Exercise requirements >> Among the entries below, one line contains "The mutation is" and another contains "The mutant is". Transcribe those two lines and every line between them, exactly.
Start of Input for this task
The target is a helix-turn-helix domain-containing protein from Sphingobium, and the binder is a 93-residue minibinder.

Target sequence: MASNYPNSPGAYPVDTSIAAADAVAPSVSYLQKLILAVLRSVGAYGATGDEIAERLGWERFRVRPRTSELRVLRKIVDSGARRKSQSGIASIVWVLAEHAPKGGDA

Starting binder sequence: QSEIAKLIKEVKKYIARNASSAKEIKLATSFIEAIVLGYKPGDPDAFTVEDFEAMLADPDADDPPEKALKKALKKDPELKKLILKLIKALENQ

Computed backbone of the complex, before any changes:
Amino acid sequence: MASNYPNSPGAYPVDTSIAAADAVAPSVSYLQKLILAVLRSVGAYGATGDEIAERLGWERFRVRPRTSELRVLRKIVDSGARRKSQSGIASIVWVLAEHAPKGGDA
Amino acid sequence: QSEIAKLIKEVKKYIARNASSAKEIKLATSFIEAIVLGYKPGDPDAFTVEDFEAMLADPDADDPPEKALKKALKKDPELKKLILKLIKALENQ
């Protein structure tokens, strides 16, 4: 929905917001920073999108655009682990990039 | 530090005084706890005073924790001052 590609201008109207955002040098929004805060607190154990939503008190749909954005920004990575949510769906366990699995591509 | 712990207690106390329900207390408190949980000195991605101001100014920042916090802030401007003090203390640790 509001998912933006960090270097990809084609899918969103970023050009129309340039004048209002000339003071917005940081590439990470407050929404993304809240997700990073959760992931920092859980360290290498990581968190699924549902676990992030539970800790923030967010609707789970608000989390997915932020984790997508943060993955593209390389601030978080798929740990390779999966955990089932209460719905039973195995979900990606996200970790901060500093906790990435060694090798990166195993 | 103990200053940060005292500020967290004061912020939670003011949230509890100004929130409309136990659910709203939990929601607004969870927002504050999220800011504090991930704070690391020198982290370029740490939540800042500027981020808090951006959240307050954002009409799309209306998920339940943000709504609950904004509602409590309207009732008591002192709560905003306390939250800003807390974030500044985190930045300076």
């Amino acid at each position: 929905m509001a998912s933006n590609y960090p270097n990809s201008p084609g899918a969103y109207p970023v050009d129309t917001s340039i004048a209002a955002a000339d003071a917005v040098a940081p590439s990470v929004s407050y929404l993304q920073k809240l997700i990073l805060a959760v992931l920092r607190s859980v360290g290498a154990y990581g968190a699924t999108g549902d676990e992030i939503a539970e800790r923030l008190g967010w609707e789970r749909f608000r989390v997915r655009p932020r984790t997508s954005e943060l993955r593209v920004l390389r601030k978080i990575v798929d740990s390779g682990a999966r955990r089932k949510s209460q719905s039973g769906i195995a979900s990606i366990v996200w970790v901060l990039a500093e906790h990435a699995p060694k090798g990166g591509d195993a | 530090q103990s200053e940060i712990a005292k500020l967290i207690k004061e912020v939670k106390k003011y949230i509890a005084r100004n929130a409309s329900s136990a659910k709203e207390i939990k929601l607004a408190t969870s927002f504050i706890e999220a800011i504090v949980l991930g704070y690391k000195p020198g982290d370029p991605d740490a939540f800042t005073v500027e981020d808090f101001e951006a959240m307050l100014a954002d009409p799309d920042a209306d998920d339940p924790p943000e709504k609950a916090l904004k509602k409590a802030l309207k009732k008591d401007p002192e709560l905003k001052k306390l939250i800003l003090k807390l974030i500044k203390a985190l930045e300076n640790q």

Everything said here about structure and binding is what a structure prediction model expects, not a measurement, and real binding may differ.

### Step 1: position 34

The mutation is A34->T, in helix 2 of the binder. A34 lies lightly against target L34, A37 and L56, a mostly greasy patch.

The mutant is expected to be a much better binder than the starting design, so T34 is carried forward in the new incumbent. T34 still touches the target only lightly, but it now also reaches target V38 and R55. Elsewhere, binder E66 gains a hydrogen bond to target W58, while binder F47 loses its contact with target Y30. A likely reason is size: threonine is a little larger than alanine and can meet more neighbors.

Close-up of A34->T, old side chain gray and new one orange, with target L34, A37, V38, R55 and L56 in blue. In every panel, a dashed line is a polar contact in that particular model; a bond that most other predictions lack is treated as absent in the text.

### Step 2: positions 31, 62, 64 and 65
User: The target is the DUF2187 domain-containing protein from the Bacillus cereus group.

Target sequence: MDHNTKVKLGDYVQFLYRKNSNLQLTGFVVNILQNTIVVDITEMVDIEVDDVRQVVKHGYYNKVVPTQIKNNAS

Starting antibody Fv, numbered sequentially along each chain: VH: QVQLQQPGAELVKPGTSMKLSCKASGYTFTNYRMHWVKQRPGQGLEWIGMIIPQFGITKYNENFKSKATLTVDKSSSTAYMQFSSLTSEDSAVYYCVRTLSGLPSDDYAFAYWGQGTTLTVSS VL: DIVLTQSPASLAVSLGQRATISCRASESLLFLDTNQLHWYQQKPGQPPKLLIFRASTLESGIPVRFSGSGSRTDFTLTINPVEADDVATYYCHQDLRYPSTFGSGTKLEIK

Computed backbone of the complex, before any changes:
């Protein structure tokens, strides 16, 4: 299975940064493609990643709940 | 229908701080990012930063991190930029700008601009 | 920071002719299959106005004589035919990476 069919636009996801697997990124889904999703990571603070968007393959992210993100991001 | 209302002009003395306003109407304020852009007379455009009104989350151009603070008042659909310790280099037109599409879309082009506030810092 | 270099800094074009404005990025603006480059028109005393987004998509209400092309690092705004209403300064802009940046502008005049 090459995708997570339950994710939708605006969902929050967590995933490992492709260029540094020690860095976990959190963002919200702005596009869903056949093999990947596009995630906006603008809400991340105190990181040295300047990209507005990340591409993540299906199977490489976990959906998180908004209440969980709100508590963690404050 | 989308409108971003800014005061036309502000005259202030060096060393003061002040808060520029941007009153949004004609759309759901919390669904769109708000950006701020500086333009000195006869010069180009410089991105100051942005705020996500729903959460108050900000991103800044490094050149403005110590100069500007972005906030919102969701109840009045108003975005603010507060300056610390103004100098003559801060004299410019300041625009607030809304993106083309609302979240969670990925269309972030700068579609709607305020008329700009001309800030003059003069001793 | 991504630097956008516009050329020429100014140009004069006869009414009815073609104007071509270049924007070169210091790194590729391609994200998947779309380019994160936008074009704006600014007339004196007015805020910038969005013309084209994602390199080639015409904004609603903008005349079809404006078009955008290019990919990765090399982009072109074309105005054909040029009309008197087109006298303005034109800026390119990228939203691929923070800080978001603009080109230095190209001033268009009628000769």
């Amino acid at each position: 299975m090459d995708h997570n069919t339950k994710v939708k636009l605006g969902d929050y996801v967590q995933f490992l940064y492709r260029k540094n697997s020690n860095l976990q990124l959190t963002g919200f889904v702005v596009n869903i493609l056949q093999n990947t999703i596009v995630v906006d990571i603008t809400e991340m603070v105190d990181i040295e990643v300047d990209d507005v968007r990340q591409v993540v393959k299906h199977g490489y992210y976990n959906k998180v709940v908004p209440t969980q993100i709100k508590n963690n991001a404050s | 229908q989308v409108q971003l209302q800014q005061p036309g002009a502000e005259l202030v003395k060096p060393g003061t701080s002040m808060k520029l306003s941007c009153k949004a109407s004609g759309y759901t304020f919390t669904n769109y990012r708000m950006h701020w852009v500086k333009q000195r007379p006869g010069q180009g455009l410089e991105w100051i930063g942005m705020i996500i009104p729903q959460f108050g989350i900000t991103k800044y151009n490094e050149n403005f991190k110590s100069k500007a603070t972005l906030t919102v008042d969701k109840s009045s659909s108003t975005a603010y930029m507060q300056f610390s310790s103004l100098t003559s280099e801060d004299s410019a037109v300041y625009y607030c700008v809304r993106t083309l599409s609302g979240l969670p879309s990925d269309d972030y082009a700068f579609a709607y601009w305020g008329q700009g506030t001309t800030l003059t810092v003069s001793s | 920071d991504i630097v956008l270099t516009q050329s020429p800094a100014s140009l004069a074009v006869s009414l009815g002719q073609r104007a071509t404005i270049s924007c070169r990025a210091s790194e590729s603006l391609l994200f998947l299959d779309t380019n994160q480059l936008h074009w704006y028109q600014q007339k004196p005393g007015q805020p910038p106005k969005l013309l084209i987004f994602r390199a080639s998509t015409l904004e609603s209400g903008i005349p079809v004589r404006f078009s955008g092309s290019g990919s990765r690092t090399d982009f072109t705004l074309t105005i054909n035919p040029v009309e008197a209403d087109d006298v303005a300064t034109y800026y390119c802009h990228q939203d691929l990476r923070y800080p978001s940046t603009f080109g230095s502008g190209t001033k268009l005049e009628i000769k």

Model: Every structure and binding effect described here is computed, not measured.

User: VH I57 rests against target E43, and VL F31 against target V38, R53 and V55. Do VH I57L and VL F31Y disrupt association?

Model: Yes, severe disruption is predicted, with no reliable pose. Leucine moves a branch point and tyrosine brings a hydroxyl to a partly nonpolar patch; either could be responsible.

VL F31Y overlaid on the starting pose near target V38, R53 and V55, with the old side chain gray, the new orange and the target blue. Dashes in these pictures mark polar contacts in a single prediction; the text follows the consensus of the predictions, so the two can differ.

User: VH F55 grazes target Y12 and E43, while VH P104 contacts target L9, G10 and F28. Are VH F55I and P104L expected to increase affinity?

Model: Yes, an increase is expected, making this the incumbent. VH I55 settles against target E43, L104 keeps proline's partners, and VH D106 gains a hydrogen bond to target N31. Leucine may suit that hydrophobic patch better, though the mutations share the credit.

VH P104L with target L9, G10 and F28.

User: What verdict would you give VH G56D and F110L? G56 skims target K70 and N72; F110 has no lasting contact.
End of Input for this task
Response to this task >>
The mutation is A34->T, in helix 2 of the binder. A34 lies lightly against target L34, A37 and L56, a mostly greasy patch.

The mutant is expected to be a much better binder than the starting design, so T34 is carried forward in the new incumbent. T34 still touches the target only lightly, but it now also reaches target V38 and R55. Elsewhere, binder E66 gains a hydrogen bond to target W58, while binder F47 loses its contact with target Y30. A likely reason is size: threonine is a little larger than alanine and can meet more neighbors.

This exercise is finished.